Crude oil benefits from US SPR buying and defies weak China data. Higher WTI?

Crude Oil, WTI, Brent, SPR, China, US Dollar, Federal Reserve, TOPIX – Discussion Topics

  • The price of crude oil made a comeback this week with the help of reserve buying.
  • Chinese data continues to disappoint and concerns about the country’s economic health are growing.
  • The US debt ceiling dominates the headlines. How long will the stalemate last?

The price of crude oil rose slightly on Tuesday after gaining sharply in North American trading on news that 3 million barrels will be bought to replenish depleted stocks in the Special Petroleum Reserve (SPR).

The WTI futures contract is at $71.50 a barrel, while the Brent contract is slightly above $75.50 a barrel.
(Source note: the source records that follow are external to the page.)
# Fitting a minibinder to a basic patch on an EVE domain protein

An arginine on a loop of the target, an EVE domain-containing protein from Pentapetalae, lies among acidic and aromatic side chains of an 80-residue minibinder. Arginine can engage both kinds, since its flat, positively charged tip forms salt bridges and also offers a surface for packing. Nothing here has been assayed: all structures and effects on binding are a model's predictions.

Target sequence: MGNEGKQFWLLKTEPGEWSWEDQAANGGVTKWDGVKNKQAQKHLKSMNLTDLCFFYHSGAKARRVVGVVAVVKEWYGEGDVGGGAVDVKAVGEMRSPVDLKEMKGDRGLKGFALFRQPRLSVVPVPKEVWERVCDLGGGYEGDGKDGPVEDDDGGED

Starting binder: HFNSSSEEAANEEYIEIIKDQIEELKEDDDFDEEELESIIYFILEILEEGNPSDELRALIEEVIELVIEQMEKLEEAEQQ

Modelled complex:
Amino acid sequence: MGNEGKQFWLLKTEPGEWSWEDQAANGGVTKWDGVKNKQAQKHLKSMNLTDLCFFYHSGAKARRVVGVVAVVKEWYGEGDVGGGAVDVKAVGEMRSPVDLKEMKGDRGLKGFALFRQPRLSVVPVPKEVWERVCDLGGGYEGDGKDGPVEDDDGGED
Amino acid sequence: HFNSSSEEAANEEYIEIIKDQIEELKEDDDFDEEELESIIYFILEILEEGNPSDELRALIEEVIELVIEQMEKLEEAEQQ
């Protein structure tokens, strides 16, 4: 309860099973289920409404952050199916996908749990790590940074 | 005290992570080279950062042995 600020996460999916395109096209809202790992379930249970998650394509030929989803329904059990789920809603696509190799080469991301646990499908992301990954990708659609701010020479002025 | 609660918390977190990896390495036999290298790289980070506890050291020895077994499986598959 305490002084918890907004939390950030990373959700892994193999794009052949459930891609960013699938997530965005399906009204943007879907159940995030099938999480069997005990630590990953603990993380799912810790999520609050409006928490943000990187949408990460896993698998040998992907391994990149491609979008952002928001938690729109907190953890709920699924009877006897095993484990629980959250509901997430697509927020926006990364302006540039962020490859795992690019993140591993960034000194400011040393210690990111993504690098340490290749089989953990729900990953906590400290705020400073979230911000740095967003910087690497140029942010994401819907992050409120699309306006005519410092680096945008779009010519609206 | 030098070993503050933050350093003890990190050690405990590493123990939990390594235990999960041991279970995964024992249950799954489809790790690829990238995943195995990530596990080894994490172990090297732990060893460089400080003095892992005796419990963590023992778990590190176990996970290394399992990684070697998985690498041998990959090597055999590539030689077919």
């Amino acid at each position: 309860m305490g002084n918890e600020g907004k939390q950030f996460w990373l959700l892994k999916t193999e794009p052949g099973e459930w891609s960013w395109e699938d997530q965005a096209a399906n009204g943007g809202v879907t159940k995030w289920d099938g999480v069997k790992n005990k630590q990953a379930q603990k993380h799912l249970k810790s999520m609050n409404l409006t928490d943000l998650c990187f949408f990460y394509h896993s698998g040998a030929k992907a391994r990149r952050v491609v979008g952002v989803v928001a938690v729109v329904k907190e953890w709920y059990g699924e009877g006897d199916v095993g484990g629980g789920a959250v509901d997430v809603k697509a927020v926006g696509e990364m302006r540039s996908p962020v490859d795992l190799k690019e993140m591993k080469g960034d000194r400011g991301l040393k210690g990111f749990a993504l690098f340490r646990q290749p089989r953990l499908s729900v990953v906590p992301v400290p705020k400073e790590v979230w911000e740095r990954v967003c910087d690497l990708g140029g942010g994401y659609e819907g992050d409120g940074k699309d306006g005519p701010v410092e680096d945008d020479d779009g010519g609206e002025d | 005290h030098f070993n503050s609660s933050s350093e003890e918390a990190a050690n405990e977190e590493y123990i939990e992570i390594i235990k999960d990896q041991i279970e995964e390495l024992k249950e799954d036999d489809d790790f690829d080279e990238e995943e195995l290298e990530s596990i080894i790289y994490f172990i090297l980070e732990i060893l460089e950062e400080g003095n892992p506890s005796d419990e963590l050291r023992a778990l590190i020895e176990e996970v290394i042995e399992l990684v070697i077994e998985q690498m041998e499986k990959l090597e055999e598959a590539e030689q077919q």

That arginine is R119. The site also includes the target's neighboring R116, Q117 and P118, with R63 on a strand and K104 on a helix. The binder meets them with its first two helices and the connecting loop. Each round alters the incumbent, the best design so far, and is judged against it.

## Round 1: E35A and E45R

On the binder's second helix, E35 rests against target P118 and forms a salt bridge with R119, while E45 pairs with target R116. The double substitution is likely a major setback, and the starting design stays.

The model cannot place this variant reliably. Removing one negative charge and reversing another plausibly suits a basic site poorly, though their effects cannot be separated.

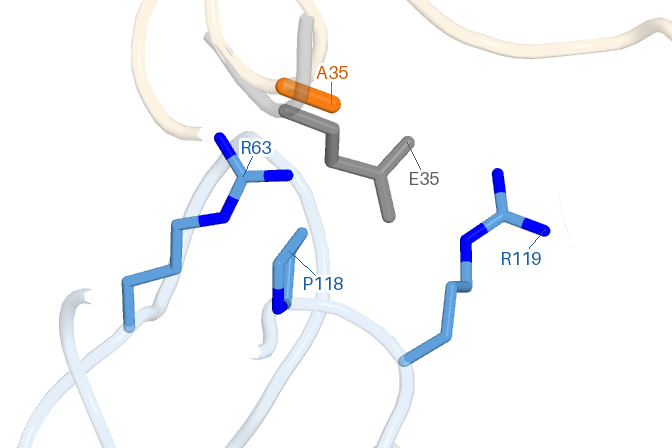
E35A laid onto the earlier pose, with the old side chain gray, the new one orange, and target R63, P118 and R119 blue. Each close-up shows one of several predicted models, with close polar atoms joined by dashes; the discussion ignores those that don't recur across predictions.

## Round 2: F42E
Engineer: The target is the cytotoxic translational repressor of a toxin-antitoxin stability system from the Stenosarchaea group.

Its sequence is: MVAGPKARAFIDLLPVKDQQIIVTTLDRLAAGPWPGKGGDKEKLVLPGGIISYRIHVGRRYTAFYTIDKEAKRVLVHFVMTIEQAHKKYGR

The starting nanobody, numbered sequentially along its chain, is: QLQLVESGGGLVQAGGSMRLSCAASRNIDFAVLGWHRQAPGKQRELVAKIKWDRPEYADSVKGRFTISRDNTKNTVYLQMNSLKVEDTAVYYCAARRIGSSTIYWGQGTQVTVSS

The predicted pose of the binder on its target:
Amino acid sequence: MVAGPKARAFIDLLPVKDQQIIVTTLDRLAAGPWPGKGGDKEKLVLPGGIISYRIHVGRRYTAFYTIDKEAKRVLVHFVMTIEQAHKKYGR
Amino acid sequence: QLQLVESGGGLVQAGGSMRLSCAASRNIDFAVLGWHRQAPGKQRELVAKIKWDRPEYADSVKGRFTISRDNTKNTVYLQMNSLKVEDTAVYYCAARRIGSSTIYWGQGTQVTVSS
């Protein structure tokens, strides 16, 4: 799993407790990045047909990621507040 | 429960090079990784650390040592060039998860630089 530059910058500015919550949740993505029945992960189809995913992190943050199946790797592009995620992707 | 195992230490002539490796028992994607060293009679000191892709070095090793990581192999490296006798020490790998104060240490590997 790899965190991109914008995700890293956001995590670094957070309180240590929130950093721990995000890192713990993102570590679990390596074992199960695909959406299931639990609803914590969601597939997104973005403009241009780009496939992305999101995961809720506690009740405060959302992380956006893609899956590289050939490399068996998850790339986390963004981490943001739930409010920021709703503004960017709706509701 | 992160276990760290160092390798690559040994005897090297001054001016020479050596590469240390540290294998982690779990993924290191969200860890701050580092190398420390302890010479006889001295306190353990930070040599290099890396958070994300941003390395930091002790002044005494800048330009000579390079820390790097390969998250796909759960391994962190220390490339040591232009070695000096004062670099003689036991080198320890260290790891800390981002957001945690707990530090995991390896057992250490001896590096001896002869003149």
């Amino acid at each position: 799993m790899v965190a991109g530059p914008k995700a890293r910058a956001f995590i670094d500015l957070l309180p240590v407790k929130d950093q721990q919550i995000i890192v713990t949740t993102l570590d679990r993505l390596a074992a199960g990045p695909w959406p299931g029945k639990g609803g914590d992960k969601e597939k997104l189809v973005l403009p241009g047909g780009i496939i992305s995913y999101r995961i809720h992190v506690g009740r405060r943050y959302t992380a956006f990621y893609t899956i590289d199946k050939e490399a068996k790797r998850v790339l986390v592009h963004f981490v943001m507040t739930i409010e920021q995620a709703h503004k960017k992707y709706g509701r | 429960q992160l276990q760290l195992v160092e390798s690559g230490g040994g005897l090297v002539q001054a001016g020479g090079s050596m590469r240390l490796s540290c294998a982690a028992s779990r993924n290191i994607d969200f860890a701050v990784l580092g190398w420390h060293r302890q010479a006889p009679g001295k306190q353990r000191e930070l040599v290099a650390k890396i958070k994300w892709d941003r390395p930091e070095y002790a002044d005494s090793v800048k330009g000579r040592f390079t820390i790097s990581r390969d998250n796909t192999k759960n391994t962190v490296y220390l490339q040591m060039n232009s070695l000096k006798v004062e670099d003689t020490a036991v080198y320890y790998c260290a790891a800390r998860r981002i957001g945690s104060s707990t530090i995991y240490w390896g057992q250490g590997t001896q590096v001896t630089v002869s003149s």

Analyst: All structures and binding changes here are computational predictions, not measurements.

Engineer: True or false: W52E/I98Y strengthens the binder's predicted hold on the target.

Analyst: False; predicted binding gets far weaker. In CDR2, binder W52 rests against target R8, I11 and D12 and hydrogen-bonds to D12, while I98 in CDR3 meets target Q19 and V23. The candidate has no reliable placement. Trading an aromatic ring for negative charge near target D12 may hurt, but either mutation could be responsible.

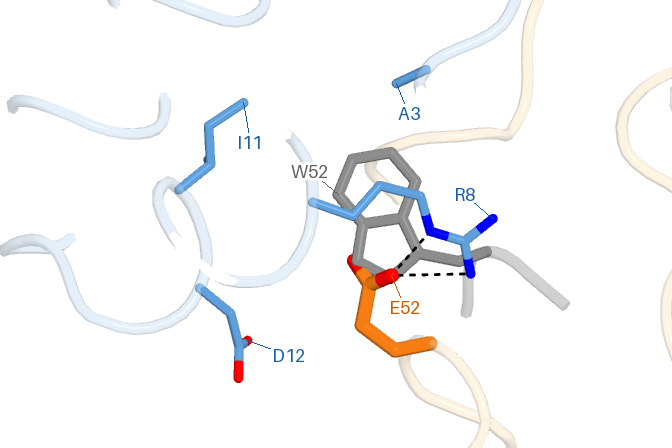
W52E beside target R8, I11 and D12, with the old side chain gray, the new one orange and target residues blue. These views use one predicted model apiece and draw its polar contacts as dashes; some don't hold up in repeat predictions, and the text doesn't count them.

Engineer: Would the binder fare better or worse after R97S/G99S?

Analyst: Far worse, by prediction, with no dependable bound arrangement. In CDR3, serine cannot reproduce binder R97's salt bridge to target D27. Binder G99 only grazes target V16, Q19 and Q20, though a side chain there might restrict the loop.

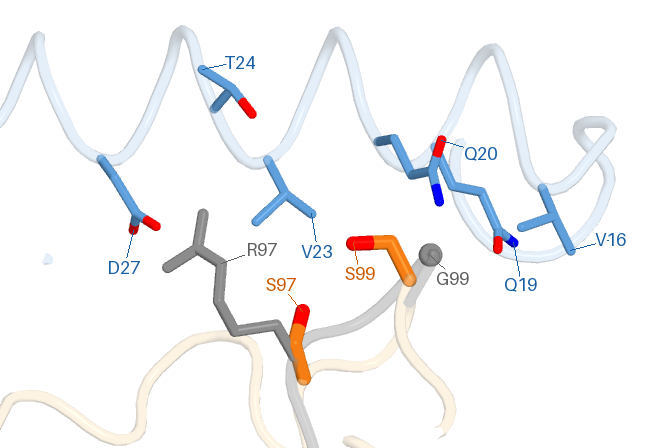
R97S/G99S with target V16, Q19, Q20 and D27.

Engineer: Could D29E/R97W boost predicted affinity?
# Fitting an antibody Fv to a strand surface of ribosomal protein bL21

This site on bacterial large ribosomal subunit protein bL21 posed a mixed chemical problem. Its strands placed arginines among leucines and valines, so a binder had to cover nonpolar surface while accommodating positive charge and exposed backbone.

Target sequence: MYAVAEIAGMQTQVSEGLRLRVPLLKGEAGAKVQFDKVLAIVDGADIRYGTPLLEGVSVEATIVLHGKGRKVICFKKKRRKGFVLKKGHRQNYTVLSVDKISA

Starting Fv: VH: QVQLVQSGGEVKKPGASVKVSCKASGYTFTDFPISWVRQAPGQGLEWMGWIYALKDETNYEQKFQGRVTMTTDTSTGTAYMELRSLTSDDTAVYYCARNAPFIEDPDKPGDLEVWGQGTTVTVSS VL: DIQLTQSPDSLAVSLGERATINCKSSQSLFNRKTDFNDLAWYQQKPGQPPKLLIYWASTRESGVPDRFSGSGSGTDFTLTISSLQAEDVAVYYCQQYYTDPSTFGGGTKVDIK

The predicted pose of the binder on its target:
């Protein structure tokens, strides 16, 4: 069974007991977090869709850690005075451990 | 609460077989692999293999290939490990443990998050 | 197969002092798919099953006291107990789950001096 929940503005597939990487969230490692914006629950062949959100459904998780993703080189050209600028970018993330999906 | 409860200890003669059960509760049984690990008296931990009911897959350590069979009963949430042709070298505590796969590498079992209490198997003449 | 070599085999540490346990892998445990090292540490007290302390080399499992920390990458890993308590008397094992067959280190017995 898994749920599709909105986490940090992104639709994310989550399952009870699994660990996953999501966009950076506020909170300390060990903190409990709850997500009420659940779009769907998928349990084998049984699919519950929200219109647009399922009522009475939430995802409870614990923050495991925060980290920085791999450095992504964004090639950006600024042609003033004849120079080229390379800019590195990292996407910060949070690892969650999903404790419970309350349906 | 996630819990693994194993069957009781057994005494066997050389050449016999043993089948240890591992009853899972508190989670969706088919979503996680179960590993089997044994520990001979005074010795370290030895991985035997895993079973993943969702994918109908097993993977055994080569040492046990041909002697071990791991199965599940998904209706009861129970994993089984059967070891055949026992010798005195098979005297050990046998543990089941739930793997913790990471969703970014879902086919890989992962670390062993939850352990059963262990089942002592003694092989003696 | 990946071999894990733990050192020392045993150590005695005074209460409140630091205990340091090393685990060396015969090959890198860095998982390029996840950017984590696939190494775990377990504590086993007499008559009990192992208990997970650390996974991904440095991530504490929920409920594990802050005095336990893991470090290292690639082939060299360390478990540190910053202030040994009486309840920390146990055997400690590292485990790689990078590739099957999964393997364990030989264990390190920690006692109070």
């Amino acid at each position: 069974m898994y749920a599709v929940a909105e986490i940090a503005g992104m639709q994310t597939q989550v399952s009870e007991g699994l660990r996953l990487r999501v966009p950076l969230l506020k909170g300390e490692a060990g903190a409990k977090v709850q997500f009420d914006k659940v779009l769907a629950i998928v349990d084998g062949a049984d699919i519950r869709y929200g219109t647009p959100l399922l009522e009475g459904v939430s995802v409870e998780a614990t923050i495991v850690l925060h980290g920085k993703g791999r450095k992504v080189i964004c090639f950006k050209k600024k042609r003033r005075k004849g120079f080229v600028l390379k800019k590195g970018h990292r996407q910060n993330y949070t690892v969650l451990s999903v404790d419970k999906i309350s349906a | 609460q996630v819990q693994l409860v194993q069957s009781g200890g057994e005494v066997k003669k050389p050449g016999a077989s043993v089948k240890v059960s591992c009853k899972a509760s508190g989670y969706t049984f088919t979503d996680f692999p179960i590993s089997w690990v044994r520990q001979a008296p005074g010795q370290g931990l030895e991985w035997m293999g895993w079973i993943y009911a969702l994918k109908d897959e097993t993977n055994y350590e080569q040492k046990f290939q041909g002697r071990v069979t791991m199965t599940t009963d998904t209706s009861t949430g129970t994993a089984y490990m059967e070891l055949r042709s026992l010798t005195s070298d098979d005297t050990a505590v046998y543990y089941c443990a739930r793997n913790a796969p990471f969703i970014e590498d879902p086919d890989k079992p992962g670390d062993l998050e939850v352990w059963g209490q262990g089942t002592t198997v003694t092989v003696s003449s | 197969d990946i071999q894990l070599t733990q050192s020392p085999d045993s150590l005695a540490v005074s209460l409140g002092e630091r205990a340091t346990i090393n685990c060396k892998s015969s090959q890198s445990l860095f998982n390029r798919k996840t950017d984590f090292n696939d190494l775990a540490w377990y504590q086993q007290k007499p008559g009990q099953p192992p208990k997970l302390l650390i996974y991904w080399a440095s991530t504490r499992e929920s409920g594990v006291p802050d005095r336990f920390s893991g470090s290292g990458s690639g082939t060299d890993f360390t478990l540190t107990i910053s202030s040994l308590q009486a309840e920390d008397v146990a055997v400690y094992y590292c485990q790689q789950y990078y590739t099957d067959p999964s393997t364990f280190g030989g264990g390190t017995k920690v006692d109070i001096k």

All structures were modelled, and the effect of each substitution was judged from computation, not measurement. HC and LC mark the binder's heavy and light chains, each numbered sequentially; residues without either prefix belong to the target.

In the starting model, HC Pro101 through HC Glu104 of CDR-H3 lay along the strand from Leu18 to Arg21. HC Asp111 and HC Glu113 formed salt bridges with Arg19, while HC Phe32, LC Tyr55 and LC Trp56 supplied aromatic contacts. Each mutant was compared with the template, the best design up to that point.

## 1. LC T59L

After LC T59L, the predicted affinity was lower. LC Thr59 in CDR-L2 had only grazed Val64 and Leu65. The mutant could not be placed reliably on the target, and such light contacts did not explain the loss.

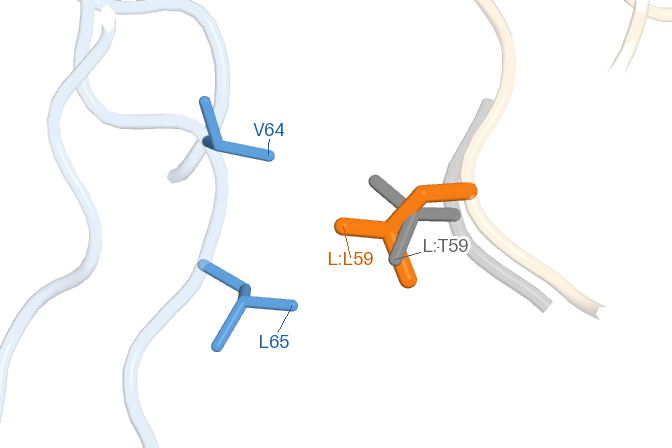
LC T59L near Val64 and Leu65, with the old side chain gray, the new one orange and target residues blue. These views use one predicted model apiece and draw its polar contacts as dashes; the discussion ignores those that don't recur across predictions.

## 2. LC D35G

The rally was slowed only slightly, although weak Chinese data showed that the lifting of Covid 19 restrictions is not yet leading to the economic growth the government and the market had hoped for.

Chinese industrial production was 5.6% year-on-year at the end of April, down from the expected 10.9% and 3.9% before that.

Retail sales were 18.4% in the same period, instead of the forecast 21.9% and 10.6% before.

Non-rural fixed investment and real estate investment also fell short of estimates at 4.7% and -6.2% respectively. There is a strong base effect in the data due to the economy being in a Covid 19 freeze at this time last year.

In the North American session, three Fed speakers expressed their views from three different perspectives. The relatively newly appointed Chicago Fed president, Austan Goolsbee, struck a slightly dovish tone when he said he was not keen on the Fed’s latest rate hike.

Atlanta Fed President Raphael Bostic said that if he had to vote today, he would not change interest rates, while Minneapolis Fed President Neel Kashkari believes the Fed still has more work to do to bring inflation down.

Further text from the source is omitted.